» Directions
In the records below, find the line containing "Q: Are heavy Trp50", then reproduce that line and every one after it to the end, exactly and alone.

» Provided entries
++++

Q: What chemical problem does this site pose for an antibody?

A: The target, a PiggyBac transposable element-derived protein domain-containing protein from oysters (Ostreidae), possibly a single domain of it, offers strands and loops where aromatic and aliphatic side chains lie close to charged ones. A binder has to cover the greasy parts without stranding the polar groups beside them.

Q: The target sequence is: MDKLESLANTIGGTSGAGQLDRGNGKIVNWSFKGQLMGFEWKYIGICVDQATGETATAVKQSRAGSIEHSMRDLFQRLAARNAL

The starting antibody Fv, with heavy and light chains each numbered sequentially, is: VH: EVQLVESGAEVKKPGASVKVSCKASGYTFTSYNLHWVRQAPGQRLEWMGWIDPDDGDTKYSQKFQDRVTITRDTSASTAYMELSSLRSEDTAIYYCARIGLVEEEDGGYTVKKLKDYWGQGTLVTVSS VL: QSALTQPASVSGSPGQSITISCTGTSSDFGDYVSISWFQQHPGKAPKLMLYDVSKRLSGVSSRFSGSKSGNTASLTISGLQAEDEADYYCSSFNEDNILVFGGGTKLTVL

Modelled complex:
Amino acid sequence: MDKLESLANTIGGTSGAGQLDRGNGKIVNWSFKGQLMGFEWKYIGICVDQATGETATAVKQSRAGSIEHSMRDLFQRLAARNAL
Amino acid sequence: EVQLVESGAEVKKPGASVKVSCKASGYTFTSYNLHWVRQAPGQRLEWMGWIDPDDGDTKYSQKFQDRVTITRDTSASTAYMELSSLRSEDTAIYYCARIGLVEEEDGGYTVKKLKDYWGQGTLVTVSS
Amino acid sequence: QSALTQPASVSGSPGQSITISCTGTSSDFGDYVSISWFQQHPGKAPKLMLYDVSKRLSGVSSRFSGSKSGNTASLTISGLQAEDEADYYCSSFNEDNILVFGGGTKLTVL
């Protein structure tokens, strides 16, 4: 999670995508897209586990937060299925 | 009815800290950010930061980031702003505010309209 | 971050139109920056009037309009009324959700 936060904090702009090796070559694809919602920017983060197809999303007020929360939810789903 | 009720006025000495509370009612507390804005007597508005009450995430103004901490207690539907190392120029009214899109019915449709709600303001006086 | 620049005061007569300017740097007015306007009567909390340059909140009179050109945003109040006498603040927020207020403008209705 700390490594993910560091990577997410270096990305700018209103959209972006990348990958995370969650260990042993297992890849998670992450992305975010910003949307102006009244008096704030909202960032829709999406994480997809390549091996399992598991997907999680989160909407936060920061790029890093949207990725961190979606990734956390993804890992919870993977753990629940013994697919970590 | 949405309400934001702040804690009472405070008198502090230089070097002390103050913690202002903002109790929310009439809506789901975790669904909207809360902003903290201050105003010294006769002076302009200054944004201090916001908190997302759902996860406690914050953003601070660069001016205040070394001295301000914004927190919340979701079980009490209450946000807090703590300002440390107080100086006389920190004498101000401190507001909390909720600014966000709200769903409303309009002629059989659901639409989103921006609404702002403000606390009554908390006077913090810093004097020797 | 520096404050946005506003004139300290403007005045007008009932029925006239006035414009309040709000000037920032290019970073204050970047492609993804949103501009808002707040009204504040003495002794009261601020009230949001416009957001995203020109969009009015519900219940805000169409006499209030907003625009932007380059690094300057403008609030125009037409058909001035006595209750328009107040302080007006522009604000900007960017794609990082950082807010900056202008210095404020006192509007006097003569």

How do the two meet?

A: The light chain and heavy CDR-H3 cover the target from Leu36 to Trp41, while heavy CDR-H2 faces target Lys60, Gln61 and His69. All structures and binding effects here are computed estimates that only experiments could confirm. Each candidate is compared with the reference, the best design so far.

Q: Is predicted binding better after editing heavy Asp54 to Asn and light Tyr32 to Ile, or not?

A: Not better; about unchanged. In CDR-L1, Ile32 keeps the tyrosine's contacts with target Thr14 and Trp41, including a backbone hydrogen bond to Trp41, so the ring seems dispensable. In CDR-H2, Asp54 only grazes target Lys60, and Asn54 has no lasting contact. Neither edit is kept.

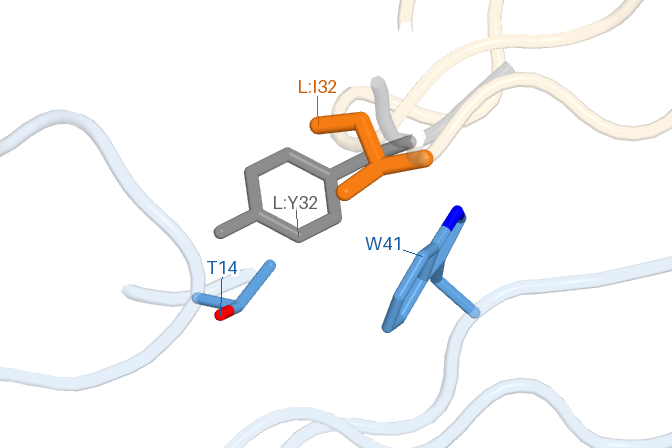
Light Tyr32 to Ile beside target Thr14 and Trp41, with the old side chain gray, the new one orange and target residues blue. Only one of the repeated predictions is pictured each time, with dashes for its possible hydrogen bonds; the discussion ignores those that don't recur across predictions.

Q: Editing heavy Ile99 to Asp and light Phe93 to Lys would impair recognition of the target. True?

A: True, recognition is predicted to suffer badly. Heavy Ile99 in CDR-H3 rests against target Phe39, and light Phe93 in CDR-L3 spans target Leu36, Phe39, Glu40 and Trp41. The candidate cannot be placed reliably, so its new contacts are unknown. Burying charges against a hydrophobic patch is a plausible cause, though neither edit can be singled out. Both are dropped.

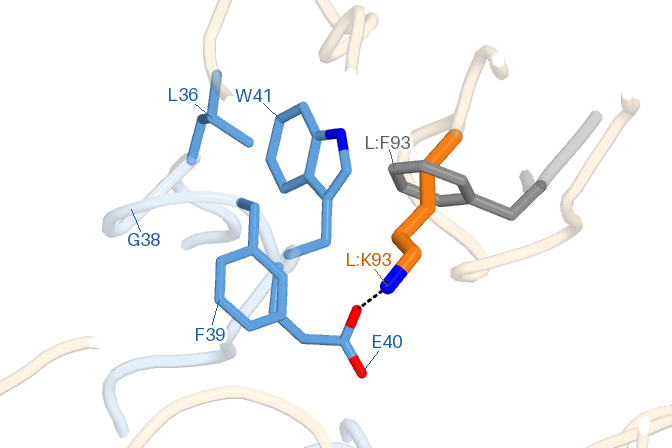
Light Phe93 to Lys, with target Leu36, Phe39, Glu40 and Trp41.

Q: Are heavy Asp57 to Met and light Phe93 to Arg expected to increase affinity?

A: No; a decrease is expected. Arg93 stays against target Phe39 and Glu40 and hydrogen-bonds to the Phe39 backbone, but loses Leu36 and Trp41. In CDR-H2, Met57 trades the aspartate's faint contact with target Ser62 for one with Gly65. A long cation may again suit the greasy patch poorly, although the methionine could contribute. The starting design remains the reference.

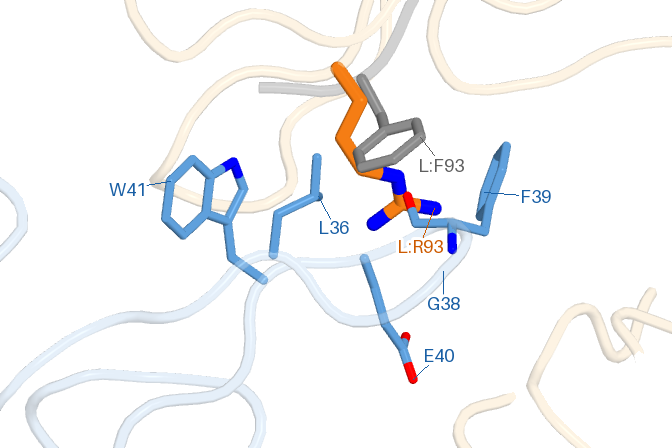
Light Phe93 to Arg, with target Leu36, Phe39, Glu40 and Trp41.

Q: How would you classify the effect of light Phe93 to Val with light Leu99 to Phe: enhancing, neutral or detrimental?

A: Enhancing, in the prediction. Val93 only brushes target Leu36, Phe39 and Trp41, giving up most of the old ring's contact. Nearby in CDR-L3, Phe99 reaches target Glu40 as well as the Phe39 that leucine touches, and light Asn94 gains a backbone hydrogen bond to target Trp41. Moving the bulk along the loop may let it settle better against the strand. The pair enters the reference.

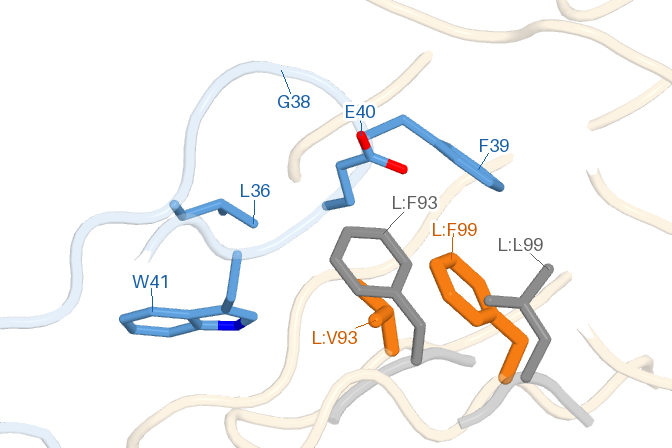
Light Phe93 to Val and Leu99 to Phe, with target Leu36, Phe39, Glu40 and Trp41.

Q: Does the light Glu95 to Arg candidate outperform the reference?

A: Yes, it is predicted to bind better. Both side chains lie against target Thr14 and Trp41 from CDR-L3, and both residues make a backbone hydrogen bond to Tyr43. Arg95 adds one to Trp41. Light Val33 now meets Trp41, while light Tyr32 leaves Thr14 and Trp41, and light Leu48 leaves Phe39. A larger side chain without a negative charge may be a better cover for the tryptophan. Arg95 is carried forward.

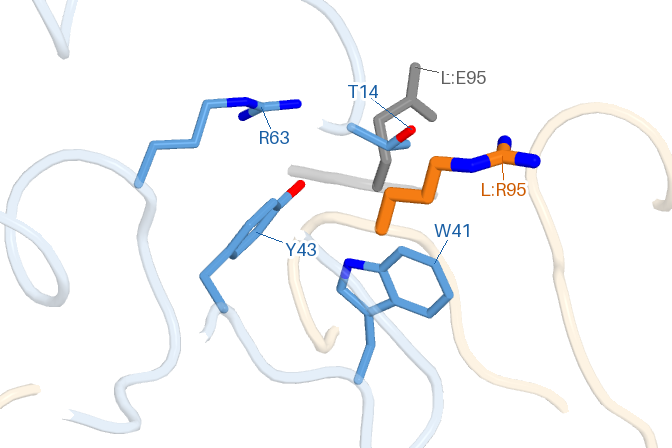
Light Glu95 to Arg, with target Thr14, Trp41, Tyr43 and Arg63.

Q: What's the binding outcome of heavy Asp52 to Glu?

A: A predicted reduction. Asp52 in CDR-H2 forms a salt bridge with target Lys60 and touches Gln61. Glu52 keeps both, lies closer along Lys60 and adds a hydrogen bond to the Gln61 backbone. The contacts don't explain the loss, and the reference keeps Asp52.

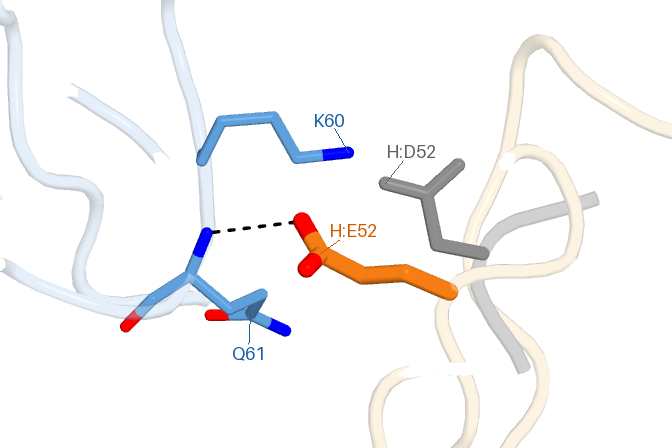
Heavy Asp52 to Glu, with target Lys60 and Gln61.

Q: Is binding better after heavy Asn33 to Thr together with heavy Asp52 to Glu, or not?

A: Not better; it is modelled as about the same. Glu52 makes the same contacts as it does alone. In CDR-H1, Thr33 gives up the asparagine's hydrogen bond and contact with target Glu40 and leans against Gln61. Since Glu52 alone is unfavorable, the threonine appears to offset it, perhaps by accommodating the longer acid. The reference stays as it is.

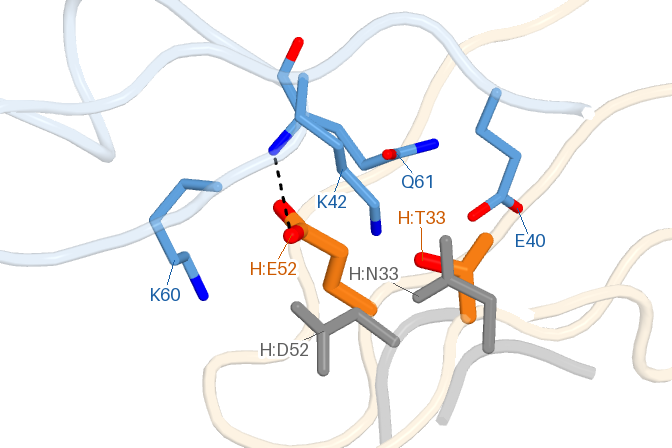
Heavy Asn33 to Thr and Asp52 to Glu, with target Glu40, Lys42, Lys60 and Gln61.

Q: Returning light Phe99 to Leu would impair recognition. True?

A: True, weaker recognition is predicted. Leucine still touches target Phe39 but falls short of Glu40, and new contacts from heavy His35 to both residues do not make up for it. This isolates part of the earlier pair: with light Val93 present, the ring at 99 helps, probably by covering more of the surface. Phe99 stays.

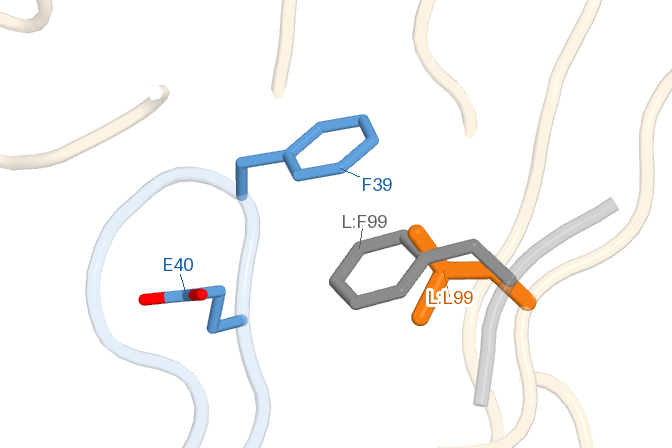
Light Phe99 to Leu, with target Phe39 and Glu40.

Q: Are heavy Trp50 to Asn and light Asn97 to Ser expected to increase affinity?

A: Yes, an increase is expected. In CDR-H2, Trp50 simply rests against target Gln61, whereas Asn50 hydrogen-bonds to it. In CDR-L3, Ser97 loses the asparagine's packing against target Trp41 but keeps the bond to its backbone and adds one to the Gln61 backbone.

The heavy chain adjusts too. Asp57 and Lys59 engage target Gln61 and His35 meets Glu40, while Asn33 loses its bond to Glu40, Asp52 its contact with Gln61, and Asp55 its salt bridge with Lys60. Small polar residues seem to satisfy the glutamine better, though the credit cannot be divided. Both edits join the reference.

++++

» Exercise response
Q: Are heavy Trp50 to Asn and light Asn97 to Ser expected to increase affinity?

A: Yes, an increase is expected. In CDR-H2, Trp50 simply rests against target Gln61, whereas Asn50 hydrogen-bonds to it. In CDR-L3, Ser97 loses the asparagine's packing against target Trp41 but keeps the bond to its backbone and adds one to the Gln61 backbone.

The heavy chain adjusts too. Asp57 and Lys59 engage target Gln61 and His35 meets Glu40, while Asn33 loses its bond to Glu40, Asp52 its contact with Gln61, and Asp55 its salt bridge with Lys60. Small polar residues seem to satisfy the glutamine better, though the credit cannot be divided. Both edits join the reference.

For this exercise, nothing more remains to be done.